| Requirement |
What is wanted is the line holding "R41V with target D59, D62 and G63." and every later line through the end of the entries, set down exactly.
————————
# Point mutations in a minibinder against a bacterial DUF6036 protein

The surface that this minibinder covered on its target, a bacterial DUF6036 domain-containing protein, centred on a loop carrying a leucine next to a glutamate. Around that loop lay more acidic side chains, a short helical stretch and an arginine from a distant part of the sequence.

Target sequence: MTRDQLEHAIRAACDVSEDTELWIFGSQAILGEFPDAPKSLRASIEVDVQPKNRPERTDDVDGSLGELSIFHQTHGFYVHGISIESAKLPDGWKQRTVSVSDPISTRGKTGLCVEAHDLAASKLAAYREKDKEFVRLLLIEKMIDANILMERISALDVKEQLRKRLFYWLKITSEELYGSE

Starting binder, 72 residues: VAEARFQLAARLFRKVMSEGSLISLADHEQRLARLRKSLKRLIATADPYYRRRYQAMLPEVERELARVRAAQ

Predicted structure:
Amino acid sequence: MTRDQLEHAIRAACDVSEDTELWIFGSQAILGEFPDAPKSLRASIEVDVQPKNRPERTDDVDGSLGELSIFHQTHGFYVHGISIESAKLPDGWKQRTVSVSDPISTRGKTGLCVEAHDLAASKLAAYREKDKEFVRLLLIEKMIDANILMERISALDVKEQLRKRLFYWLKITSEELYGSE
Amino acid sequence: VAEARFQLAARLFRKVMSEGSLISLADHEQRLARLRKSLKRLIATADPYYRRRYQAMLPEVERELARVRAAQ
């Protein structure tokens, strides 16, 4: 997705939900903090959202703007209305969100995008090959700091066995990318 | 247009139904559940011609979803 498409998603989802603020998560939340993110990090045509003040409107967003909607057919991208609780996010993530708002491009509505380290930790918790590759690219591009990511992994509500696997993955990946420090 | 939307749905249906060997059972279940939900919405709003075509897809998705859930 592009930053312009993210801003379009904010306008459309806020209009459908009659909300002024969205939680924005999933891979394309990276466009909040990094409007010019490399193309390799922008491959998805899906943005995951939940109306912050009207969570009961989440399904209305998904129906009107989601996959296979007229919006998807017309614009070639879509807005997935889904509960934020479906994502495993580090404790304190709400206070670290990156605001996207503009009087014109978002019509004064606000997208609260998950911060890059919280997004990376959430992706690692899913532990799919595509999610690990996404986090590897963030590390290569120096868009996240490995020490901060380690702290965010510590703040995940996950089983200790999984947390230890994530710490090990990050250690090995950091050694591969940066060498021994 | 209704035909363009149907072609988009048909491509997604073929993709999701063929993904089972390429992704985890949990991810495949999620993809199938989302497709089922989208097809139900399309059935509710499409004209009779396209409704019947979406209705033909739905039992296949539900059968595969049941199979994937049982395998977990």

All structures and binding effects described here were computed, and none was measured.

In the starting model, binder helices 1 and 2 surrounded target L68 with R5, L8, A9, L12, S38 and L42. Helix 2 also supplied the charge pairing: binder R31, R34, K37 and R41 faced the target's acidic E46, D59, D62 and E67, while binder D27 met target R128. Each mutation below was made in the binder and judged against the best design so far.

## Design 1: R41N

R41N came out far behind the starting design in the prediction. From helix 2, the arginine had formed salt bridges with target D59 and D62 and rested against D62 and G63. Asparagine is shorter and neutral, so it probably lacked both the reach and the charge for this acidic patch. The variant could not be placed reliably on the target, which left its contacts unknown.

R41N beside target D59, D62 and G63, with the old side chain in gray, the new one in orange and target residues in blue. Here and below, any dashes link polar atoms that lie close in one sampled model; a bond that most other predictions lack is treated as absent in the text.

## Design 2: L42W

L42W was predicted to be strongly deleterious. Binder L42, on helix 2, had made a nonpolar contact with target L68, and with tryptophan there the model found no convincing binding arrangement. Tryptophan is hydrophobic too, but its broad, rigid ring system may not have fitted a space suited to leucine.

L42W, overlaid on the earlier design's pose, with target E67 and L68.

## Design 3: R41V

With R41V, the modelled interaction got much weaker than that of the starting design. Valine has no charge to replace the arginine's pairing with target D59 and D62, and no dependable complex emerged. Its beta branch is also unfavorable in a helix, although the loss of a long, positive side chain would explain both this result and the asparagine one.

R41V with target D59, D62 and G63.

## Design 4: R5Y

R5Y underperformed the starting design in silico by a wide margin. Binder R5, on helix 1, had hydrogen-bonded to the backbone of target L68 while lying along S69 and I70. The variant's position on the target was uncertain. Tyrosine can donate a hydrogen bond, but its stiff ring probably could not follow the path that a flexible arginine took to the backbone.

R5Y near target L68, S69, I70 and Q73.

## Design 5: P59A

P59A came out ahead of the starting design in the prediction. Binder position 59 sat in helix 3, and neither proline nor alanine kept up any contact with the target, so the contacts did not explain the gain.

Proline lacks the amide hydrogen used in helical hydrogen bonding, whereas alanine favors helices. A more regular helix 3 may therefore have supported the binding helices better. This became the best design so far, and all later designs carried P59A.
————————
| Completed task |
R41V with target D59, D62 and G63.

## Design 4: R5Y

R5Y underperformed the starting design in silico by a wide margin. Binder R5, on helix 1, had hydrogen-bonded to the backbone of target L68 while lying along S69 and I70. The variant's position on the target was uncertain. Tyrosine can donate a hydrogen bond, but its stiff ring probably could not follow the path that a flexible arginine took to the backbone.

R5Y near target L68, S69, I70 and Q73.

## Design 5: P59A

P59A came out ahead of the starting design in the prediction. Binder position 59 sat in helix 3, and neither proline nor alanine kept up any contact with the target, so the contacts did not explain the gain.

Proline lacks the amide hydrogen used in helical hydrogen bonding, whereas alanine favors helices. A more regular helix 3 may therefore have supported the binding helices better. This became the best design so far, and all later designs carried P59A.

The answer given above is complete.